2. The precise control structure for the air bladder of a dual-pressure sensor arm-type blood pressure monitor according to claim 1, characterized in that: The fixing component (3) includes a fixing seat (31), a sliding groove (32), a mounting groove (33), a latch (34), a spring (35), a mounting plate (36), a slider (37), and a slot (38). The fixing seat (31) is fixedly connected to the inner surface of the arm-type blood pressure monitor body (1). The inner surface of the fixing seat (31) is provided with a sliding groove (32). The inner surface of the fixing seat (31) is provided with a mounting groove (33). The inner surface of the mounting groove (33) is provided with a latch (34). The outer surface of the latch (34) is provided with a spring (35). The outer surface of the fixing seat (31) is connected to a mounting plate (36). The outer surface of the mounting plate (36) is fixedly connected with a slider (37). The outer surface of the mounting plate (36) is provided with a slot (38).
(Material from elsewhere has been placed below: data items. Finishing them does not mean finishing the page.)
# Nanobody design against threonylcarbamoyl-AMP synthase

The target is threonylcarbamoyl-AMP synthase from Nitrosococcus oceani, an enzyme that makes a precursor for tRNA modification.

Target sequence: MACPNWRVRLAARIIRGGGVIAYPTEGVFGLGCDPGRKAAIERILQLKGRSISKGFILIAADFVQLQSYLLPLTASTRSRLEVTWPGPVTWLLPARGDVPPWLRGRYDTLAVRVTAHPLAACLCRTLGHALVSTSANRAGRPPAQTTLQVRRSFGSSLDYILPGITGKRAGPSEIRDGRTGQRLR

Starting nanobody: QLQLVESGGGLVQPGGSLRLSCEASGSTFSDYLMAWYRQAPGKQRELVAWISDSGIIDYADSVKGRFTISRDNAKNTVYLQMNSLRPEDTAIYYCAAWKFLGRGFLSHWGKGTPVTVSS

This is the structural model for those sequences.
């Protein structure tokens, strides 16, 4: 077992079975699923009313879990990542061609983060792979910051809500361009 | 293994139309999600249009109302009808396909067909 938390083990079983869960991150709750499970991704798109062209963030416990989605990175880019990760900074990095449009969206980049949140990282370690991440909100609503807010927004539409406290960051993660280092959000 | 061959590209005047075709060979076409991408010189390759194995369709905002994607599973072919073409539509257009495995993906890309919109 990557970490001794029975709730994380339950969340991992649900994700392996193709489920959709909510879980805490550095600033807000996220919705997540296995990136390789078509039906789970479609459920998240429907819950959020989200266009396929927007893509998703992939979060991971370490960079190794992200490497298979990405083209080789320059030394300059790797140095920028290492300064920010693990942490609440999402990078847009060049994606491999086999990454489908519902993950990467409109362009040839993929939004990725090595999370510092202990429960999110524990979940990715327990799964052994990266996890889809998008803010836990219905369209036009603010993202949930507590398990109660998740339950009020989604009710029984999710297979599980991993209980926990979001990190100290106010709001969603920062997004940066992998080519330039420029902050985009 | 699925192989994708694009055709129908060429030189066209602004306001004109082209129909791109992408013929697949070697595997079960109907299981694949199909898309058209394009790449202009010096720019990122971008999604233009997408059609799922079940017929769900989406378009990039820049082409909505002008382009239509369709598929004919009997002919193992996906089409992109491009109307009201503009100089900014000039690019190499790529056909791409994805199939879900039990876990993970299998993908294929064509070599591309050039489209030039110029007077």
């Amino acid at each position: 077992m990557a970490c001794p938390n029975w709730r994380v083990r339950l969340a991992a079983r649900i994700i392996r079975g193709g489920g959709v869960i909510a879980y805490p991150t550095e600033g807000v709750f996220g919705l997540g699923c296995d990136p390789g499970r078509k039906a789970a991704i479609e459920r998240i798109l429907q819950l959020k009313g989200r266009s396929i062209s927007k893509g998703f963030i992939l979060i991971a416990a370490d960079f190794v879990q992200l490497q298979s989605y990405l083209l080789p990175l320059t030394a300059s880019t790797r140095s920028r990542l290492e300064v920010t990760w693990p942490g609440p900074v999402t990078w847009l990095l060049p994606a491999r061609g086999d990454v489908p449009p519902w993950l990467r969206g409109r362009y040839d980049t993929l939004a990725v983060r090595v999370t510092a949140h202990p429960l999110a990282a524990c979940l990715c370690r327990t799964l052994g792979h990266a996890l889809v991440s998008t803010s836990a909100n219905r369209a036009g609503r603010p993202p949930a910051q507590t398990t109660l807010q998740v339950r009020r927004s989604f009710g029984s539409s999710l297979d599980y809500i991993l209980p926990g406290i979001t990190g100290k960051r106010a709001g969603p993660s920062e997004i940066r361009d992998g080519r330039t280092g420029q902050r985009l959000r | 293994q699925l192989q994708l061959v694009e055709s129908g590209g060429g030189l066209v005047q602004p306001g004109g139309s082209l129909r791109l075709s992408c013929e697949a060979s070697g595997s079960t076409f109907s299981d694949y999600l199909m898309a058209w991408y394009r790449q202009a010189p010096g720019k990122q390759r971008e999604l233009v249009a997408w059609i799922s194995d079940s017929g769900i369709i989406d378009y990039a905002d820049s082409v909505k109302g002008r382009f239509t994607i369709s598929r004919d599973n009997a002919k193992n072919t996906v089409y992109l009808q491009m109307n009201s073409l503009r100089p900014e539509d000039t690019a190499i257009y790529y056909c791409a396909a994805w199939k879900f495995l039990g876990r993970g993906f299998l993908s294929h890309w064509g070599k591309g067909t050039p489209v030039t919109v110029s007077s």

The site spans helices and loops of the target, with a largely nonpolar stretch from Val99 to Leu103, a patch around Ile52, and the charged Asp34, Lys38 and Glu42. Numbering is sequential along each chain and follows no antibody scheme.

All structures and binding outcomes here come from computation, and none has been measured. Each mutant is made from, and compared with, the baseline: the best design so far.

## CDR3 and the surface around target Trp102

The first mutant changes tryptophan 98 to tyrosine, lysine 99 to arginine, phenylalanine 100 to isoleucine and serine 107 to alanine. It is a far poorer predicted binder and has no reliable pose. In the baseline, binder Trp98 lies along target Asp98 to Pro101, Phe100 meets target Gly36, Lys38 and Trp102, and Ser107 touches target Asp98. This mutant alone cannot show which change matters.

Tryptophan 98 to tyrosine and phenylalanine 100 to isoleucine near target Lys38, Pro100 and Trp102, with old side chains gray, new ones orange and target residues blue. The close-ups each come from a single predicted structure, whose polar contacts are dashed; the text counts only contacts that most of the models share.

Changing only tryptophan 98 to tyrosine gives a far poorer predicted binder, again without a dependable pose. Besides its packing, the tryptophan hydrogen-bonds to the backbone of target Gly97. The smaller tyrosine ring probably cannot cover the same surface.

3. The precise control structure for the air bladder of a dual-pressure sensor arm-type blood pressure monitor according to claim 1, characterized in that: The main body (1) of the arm-type blood pressure monitor includes a shell (11), an analyzer (12), an arm tube (13) and a base (14). The analyzer (12) is fixedly connected to the outer surface of the shell (11), the arm tube (13) is connected to the upper surface of the shell (11), and the base (14) is connected to the bottom wall of the shell (11).
4. The precise control structure for the air bladder of a dual-pressure sensor arm-type blood pressure monitor according to claim 1, characterized in that: The output end of the main air pump (25) is connected to the airbag (21), and the output end of the auxiliary air pump (26) is connected to the airbag (21).
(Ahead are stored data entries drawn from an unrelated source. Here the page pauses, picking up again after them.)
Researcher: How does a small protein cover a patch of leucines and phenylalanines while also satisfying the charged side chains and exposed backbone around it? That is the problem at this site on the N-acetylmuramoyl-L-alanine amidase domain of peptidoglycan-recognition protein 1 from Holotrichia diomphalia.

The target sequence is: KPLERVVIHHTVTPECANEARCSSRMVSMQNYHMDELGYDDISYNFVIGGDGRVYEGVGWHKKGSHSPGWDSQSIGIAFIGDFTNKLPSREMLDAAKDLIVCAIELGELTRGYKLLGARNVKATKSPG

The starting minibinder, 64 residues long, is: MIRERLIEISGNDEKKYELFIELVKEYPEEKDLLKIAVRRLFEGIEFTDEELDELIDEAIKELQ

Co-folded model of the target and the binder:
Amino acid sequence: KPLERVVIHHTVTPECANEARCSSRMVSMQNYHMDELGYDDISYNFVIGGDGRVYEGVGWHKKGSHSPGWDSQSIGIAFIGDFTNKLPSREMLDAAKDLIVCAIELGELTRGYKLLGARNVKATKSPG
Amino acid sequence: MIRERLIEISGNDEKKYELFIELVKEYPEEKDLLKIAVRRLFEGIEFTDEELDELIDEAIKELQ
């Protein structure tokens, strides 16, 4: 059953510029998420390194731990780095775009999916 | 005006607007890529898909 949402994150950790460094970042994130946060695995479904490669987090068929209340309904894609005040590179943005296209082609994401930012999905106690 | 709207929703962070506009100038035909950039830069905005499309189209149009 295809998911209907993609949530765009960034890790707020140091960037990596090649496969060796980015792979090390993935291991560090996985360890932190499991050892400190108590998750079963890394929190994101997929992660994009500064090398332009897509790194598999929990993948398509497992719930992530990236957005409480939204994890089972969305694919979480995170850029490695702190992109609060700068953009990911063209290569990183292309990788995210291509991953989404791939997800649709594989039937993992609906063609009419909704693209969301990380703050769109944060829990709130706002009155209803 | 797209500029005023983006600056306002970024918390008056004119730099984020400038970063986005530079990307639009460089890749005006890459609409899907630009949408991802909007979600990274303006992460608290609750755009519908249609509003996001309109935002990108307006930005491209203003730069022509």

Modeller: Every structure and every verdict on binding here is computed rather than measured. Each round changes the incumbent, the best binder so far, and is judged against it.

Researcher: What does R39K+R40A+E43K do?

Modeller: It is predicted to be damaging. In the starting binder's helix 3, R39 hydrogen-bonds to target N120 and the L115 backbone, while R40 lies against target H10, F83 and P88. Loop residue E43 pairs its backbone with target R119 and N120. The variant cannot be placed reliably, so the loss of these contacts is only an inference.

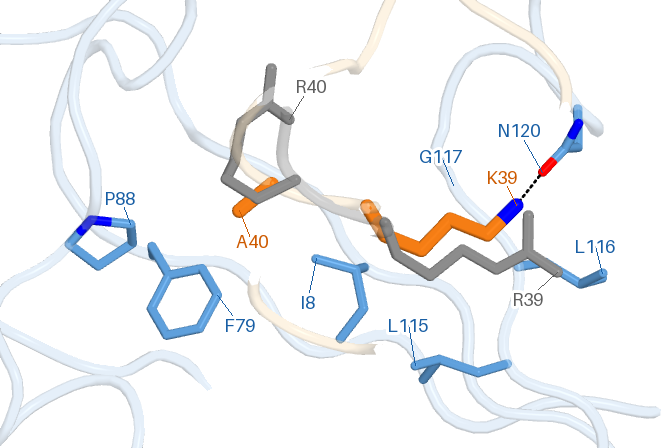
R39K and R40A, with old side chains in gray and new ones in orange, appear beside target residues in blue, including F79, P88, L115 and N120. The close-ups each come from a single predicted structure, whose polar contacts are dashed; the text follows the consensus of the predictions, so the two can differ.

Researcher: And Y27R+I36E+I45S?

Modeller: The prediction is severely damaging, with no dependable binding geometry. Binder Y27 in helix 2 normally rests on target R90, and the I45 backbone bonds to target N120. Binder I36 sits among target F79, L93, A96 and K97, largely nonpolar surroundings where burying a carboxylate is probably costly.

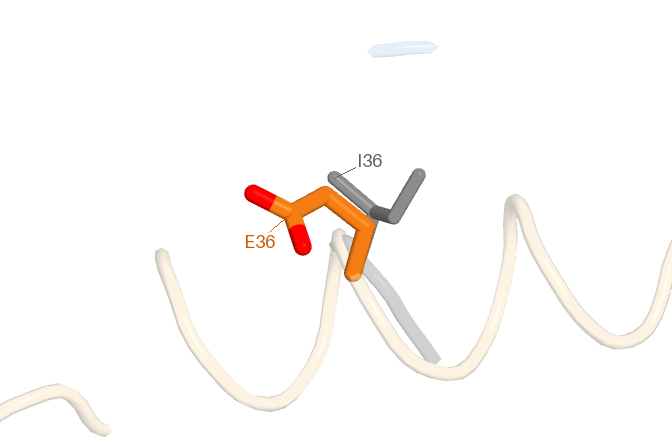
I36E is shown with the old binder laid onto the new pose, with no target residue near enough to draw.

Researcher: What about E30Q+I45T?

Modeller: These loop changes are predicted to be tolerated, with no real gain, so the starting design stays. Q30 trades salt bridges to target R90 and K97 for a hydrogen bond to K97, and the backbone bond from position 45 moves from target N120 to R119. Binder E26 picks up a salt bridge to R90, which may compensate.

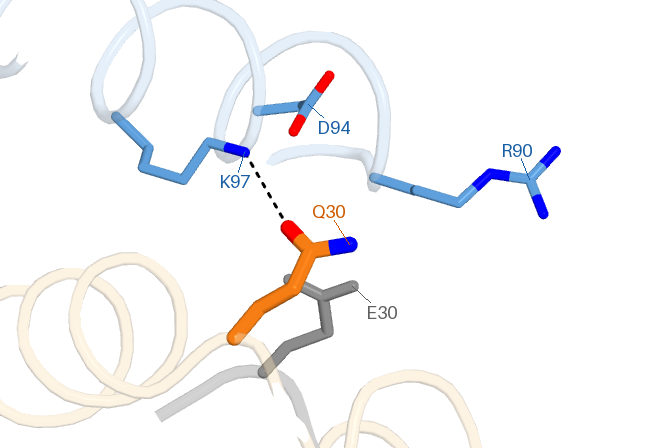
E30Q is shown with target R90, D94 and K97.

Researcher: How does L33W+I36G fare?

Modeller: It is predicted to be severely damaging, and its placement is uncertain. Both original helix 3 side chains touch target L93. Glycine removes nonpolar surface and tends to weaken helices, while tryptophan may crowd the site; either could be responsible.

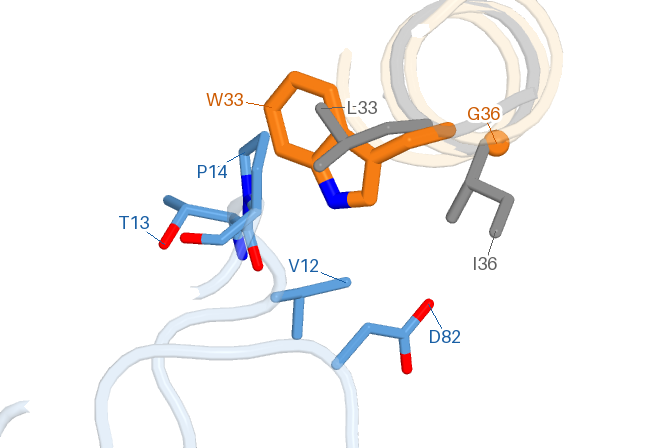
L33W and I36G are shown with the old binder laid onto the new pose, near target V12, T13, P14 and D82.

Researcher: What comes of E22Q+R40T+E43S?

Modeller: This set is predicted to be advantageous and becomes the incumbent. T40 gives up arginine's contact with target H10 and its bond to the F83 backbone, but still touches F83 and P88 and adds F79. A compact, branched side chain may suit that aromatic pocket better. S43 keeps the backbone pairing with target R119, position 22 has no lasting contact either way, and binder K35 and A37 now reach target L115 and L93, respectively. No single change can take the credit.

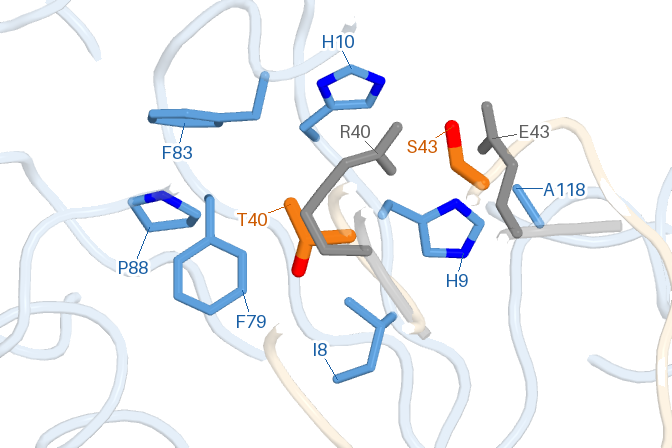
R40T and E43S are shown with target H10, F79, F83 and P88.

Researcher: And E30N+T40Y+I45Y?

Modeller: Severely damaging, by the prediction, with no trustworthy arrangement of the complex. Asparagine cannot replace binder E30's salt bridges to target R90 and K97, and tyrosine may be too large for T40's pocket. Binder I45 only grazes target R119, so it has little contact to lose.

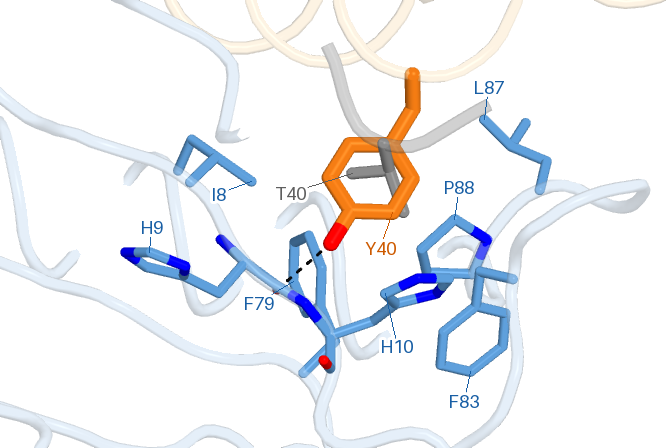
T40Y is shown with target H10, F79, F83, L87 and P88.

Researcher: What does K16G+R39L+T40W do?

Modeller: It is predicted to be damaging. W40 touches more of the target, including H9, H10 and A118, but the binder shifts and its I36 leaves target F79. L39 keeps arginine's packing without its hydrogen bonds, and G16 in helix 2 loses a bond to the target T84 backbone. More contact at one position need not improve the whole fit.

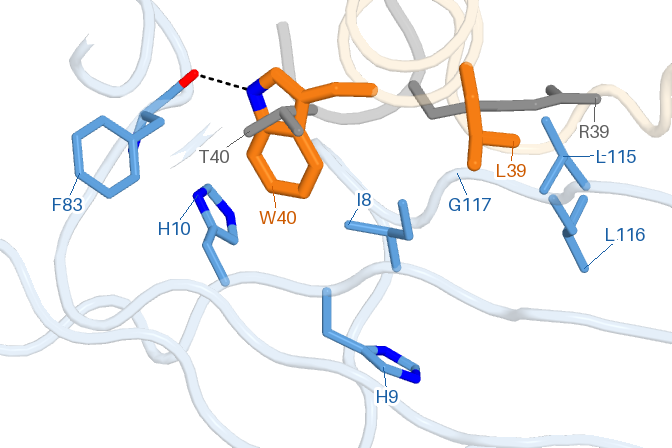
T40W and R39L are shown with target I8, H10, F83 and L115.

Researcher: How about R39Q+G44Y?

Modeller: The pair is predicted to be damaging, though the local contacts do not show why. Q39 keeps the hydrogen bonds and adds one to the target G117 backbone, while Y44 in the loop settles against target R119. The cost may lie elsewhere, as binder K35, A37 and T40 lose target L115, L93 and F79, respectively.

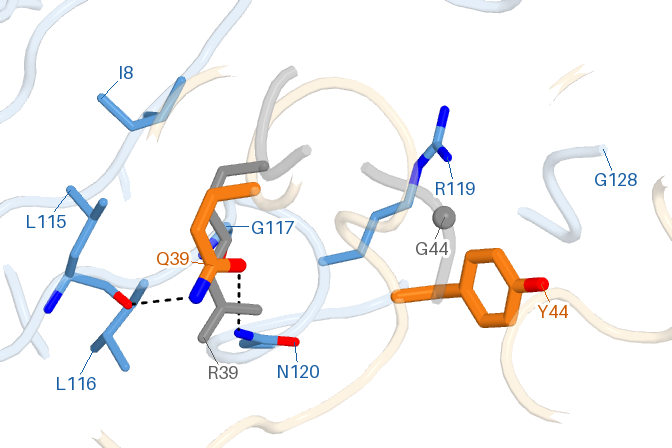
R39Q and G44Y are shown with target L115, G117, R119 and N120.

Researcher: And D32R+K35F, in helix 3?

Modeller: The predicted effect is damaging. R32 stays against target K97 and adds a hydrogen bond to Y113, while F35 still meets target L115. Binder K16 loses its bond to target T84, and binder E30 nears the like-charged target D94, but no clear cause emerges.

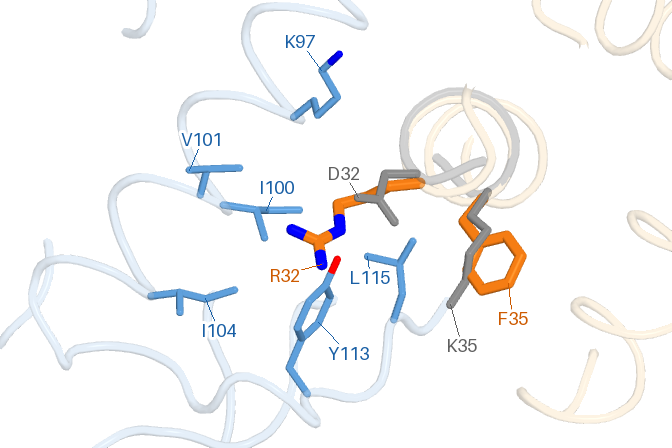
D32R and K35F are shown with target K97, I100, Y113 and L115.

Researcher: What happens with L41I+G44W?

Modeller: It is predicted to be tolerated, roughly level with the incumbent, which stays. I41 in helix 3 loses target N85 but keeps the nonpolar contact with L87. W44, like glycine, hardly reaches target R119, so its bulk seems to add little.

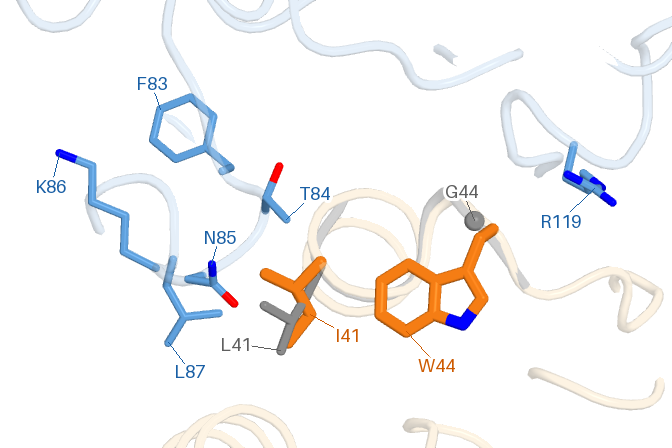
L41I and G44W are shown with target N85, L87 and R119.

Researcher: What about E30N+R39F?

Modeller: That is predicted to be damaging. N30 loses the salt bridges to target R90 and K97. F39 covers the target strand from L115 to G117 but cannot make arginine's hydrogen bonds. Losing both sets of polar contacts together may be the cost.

5. The precise control structure for the air bladder of a dual-pressure sensor arm-type blood pressure monitor according to claim 1, characterized in that: One end of the solenoid valve (27) is connected to the air bladder (21), and the pressure sensor (28) is symmetrically arranged with respect to the central axis of the arm-type blood pressure monitor body (1).
6. The precise control structure for the air bladder of a dual-pressure sensor arm-type blood pressure monitor according to claim 2, characterized in that: The groove (32) and the slider (37) form a sliding structure, and the inner surface of the groove (32) matches the outer surface of the slider (37).
7. The precise control structure for the air bladder of a dual-pressure sensor arm-type blood pressure monitor according to claim 2, characterized in that: The latch (34) and the spring (35) form a telescopic structure, and the outer surface of the latch (34) matches the inner surface of the slot (38).